> WORK TO COMPLETE:
Among the entries below, one stretch runs from the line that contains "A: The site" through the line that contains "Q: What does p.Leu60Asn do to the binder?". Repeat that stretch exactly, ends included, and only that.

Extracted data entries:
◇ ◇ ◇ ◇ ◇
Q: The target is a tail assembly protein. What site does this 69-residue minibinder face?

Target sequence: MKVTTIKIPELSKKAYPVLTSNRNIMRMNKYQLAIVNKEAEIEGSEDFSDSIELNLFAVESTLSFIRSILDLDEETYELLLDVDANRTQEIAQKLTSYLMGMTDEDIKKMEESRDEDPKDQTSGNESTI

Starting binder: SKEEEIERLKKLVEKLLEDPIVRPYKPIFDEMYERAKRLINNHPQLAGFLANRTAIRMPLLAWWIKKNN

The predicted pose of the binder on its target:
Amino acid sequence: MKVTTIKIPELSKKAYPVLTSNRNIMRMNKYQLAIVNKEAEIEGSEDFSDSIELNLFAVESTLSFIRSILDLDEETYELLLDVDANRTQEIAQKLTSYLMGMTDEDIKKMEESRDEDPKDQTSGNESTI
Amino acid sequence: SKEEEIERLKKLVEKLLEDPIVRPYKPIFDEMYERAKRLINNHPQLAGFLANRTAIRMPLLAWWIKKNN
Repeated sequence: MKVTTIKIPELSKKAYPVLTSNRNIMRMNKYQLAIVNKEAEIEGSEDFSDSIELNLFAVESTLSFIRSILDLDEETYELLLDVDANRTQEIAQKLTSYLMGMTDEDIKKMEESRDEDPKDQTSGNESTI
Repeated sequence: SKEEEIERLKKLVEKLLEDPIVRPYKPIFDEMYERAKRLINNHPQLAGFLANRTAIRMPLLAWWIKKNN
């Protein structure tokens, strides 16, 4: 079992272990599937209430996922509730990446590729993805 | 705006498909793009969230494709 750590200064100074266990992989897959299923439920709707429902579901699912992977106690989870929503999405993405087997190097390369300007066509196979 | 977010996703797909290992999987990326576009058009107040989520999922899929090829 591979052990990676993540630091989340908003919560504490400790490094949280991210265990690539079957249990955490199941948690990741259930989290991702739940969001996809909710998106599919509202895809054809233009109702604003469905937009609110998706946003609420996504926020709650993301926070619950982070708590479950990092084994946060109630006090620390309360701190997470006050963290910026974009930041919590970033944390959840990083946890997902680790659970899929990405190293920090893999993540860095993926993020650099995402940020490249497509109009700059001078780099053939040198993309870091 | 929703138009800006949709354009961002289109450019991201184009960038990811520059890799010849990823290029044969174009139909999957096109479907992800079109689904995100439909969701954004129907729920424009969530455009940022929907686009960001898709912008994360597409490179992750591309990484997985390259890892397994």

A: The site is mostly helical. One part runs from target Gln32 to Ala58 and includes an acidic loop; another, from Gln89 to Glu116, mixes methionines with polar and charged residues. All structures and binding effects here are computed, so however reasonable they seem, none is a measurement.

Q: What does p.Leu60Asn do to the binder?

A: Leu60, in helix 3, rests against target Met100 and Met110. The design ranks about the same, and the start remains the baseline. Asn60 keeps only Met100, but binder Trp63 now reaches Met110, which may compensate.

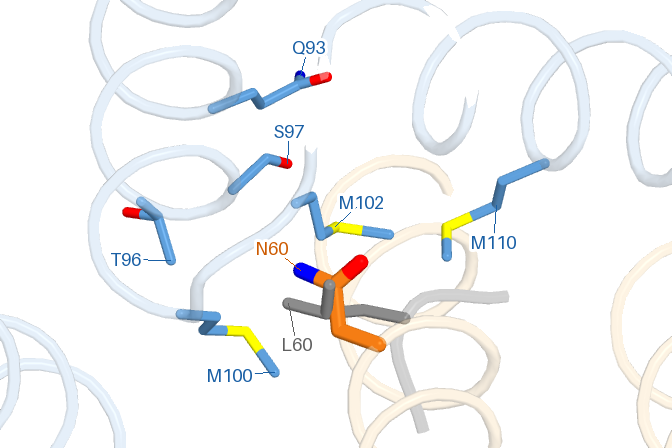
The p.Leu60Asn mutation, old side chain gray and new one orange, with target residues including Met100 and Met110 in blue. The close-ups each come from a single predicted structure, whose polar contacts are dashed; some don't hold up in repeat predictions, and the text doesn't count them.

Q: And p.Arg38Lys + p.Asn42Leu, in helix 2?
◇ ◇ ◇ ◇ ◇
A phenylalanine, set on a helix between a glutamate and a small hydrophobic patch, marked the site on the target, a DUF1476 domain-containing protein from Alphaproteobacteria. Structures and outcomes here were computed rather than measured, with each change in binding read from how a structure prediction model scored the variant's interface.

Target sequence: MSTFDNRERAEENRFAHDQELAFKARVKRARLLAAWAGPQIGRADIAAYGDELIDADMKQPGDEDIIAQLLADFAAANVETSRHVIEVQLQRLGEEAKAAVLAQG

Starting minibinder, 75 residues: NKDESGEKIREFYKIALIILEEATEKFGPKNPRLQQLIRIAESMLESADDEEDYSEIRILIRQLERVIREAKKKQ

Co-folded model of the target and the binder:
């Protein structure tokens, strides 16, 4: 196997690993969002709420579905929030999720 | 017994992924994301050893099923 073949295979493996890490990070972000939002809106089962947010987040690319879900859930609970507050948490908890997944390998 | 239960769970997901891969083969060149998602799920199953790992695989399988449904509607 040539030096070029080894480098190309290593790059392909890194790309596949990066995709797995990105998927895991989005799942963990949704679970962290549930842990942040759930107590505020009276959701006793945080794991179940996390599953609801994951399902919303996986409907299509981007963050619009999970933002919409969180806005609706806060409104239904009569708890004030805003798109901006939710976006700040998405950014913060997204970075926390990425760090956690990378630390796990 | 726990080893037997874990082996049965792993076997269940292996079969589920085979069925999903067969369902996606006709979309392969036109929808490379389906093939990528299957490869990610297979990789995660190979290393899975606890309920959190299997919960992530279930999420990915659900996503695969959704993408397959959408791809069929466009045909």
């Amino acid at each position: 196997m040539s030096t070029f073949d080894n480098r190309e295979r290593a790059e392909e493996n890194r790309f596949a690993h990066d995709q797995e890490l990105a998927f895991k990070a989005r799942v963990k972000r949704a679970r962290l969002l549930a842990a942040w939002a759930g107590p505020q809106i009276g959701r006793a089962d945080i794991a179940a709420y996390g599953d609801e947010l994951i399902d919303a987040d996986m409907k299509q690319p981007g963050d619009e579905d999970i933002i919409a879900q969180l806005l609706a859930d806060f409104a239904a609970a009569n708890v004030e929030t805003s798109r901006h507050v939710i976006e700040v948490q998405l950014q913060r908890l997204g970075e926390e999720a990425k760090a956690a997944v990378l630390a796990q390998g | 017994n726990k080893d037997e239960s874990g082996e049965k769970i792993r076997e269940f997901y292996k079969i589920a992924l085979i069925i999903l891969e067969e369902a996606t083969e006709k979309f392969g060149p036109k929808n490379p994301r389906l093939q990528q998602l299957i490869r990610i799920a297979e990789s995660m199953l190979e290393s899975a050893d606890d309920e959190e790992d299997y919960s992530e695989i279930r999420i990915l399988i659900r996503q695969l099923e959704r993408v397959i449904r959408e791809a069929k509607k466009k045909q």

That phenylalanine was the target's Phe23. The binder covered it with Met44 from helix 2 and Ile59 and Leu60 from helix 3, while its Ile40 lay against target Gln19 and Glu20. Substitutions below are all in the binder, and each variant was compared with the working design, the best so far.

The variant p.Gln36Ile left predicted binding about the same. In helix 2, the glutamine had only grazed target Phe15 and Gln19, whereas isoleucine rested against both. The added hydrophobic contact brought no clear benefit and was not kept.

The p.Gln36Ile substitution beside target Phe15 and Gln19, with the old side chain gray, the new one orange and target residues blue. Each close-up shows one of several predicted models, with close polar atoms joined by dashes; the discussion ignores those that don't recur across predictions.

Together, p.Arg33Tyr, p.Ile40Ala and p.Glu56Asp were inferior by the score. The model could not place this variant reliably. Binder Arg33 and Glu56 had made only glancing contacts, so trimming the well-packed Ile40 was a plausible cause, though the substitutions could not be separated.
◇ ◇ ◇ ◇ ◇
> TASK RESULT:
A: The site is mostly helical. One part runs from target Gln32 to Ala58 and includes an acidic loop; another, from Gln89 to Glu116, mixes methionines with polar and charged residues. All structures and binding effects here are computed, so however reasonable they seem, none is a measurement.

Q: What does p.Leu60Asn do to the binder?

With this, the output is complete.